Dalam arti yang disebut terakhir itu, logos bertemu dengan ethos dan ethos
ini dapat berarti penghentian, rumah, tempat tinggal, endapan sikap. Kemudian
arti logos selanjutnya: sikap hidup yang menyadari sesuatu, sikap yang
mengutamakan tutup mulut untuk berusaha mendengar, dengan mengorbankan
berbicara lebih. Sehubungan ini Karl Jasper menulis bahwa ilmu adalah usaha
manusia untuk mendengarkan jawaban-jawaban yang keluar dari dunia yang
dihuninya. Di sinilah lengketnya etika dengan ilmu!
Kebenaran Keilmuan
Apa hubungan antara tak akan selesainya ilmu dan usaha mendengarkan
jawaban? Batas dari ilmu sesungguhnya bukanlah suatu garis yang dicoretkan
dengan tergesa-gesa di belakang gambaran tentang dunia yang terbatas ini,
sebagai petunjuk tentang selesainya sesutu. Batasnya justru berupa suatu pespektif
baru yang membukakan diri, sebagai petunjuk bahwa manusia siap untuk
mendengarkan. Dengan demikian, tak akan ada pertentangan antara masalah dan
rahasia, antara pengertian dan keajaiban, antara ilmu dan agama.

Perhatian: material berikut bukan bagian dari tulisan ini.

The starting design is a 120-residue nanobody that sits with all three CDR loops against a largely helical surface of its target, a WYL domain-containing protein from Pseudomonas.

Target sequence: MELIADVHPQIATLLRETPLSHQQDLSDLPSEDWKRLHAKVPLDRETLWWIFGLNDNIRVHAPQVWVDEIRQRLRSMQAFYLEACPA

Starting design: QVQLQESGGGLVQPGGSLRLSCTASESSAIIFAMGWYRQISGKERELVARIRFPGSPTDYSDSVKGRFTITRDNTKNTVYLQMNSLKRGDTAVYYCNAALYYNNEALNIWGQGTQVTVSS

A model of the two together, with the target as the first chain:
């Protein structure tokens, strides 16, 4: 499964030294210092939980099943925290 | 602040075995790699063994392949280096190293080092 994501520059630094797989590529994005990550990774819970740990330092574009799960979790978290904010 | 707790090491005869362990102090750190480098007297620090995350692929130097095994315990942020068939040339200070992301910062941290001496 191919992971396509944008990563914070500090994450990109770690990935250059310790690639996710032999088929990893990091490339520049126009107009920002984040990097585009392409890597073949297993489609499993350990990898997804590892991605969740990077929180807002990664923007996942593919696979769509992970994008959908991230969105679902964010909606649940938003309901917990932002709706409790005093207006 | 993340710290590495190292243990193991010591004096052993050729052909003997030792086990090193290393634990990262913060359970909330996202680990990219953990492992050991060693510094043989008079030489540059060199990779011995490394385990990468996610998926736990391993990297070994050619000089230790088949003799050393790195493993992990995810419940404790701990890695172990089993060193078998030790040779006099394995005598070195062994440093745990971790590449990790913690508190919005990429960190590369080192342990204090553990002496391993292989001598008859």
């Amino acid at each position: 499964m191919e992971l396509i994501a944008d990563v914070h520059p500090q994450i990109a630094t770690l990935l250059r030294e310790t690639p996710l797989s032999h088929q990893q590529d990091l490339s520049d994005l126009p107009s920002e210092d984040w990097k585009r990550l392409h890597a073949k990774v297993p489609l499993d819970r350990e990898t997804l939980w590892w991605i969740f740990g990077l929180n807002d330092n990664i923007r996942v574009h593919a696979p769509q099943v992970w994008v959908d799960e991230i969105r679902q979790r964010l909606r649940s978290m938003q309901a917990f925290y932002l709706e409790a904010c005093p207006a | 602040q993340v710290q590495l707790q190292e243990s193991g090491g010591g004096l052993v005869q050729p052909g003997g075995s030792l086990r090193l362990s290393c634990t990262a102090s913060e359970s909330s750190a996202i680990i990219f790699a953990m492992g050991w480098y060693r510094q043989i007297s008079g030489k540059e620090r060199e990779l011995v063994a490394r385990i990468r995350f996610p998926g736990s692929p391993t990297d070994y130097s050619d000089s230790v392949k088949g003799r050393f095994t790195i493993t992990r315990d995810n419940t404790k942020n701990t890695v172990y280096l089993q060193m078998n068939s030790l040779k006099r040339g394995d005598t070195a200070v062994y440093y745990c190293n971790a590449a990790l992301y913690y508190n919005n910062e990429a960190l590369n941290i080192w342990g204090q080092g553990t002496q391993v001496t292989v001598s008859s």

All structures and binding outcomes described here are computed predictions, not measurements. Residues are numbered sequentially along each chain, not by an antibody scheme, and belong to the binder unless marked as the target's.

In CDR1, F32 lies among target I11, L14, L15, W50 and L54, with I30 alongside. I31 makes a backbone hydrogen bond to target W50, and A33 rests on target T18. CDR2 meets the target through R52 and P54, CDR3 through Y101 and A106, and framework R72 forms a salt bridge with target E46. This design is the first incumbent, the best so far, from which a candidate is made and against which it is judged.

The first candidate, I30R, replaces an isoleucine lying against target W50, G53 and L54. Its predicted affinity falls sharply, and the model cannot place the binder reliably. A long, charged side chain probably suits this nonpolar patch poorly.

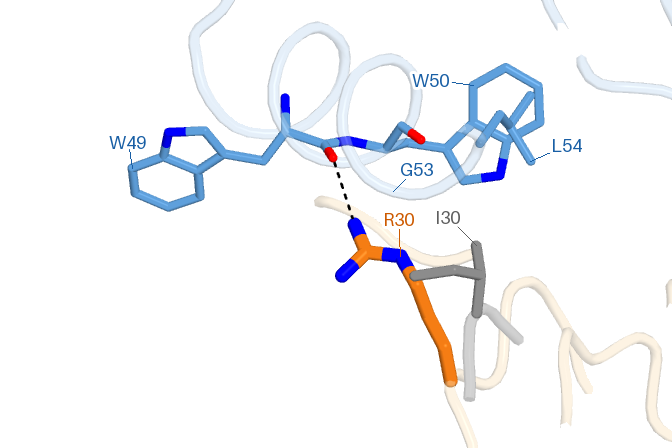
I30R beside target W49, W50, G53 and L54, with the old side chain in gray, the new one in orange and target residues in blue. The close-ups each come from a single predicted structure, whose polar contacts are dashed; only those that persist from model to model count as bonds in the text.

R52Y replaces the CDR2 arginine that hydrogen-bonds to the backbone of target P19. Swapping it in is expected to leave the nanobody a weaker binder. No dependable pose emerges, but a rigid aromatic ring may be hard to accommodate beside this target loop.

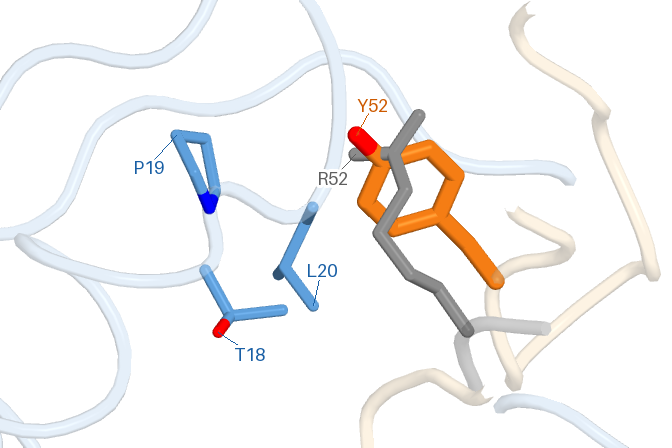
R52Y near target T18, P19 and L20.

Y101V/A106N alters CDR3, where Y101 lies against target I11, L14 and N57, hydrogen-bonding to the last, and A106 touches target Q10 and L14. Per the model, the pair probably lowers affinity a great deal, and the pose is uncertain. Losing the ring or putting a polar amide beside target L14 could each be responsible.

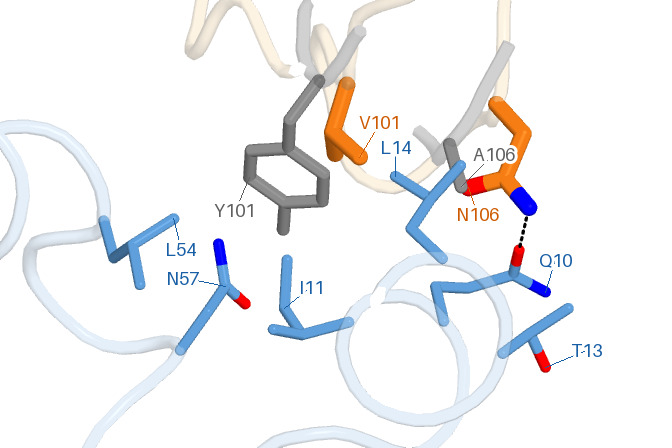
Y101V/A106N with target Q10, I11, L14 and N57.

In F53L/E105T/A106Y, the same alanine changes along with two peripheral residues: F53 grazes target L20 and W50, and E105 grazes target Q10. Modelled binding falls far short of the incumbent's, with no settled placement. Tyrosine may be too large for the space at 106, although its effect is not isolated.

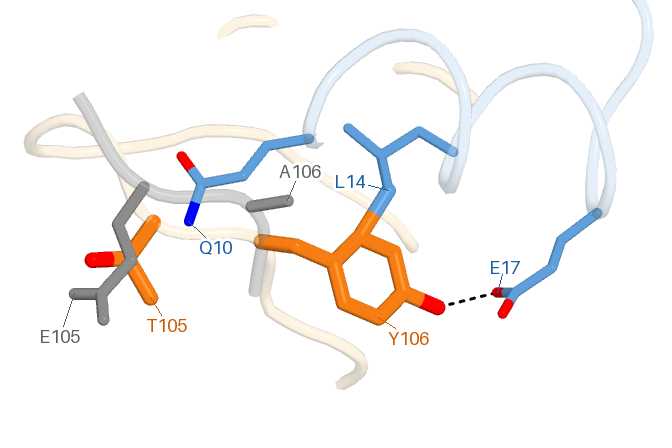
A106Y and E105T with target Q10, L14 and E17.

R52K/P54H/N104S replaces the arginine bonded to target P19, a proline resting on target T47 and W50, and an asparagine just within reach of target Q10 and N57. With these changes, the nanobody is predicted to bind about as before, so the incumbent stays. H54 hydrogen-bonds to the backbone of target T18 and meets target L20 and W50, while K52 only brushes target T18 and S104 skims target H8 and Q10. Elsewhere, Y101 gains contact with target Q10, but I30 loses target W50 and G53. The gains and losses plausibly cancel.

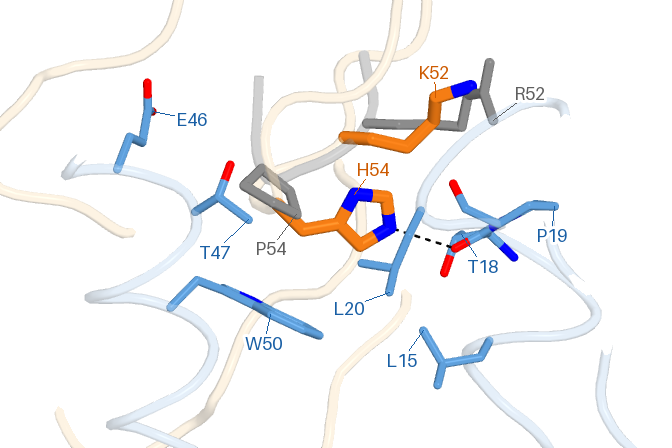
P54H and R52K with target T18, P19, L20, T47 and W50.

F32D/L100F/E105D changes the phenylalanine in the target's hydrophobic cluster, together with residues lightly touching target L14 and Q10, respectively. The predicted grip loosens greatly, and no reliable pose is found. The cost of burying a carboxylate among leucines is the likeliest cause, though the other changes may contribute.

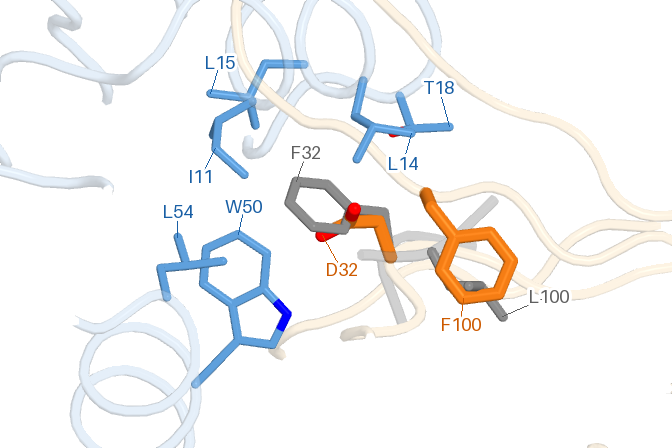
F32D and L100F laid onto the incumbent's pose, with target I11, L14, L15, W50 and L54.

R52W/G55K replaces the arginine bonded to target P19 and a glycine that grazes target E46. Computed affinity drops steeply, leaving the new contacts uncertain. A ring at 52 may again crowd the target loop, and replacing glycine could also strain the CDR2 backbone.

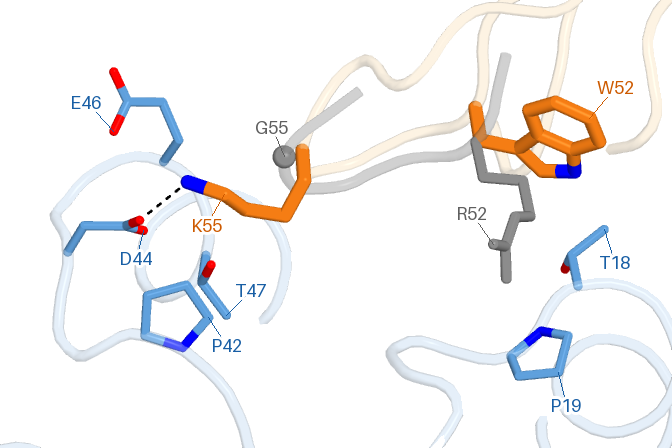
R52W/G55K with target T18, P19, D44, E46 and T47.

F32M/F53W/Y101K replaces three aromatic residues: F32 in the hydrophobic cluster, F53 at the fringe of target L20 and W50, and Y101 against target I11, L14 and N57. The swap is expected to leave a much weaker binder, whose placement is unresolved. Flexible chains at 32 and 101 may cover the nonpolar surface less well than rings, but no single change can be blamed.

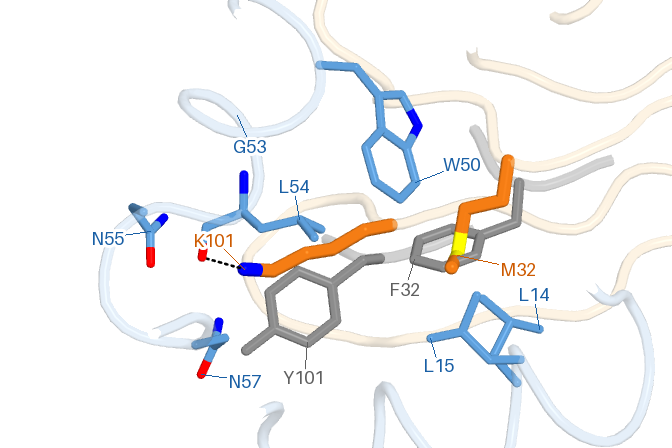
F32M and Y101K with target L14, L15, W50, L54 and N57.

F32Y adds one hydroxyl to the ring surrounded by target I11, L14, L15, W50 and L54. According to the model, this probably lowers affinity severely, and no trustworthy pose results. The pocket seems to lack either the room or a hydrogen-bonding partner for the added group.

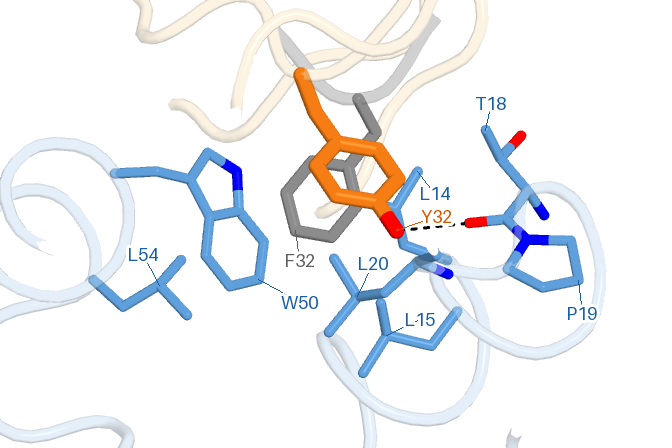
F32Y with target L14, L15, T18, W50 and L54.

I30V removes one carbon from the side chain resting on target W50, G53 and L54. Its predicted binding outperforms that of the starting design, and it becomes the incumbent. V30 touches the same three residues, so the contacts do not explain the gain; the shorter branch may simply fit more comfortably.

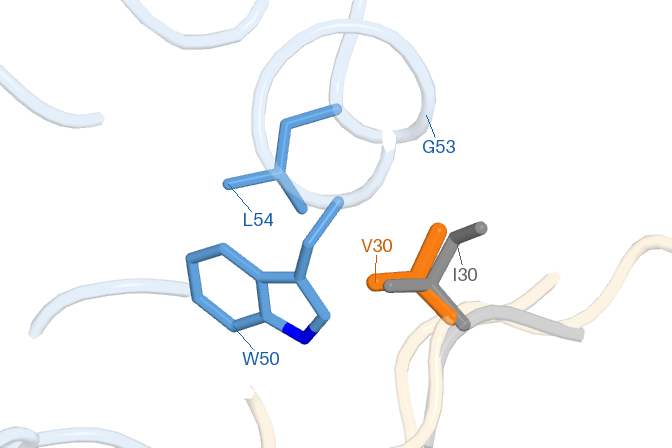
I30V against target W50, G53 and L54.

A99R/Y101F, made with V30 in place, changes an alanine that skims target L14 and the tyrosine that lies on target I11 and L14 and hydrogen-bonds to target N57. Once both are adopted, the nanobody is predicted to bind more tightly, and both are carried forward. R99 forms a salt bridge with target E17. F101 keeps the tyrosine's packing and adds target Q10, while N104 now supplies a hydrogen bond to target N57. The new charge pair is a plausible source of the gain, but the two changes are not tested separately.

Kebenaran intelektual yang ada pada ilmu bukanlah suatu efek dari
keterlibatan ilmu dengan bidang-bidang kehidupan. Kebenaran memang
merupakan ciri asli dari ilmu itu sendiri. Dengan demikian maka pengabdian ilmu
secara netral, tak berwarna, dapat melunturkan pengertian kebenaran, sehingga
ilmu terpaksa menjadi steril. Uraian keilmuan tentang masyarakat sudah
semestinya harus diperkuat oleh kesadaran terhadap berakarnya kebenaran.
Seperti disebutkan di depan, ilmu bukan tujuan tetapi sarana, karena hasrat akan
kebenaran itu berhimpit dengan etika pelayanan bagi sesama manusia dan
tanggung jawab secara agama. Sebenarnya ilmuwan dalam gerak kerjanya tak
usah memperhitungkan adanya dua faktor: ilmu dan tanggung jawab, karena yang
kedua itu sudah lengket dengan yang pertama.Ilmu pun lengket dengan
keberadaan manusia yang transenden dengan kata-kata lain, keresahan ilmu
bertalian dengan hasrat yang terdapat dalam diri manusia. Di situ terdapat
petunjuk mengenai kebenaran yang transenden. Dengan ini berarti pula bahwa
titik henti dari kebenaran itu terdapat di luar jangkauan manusia!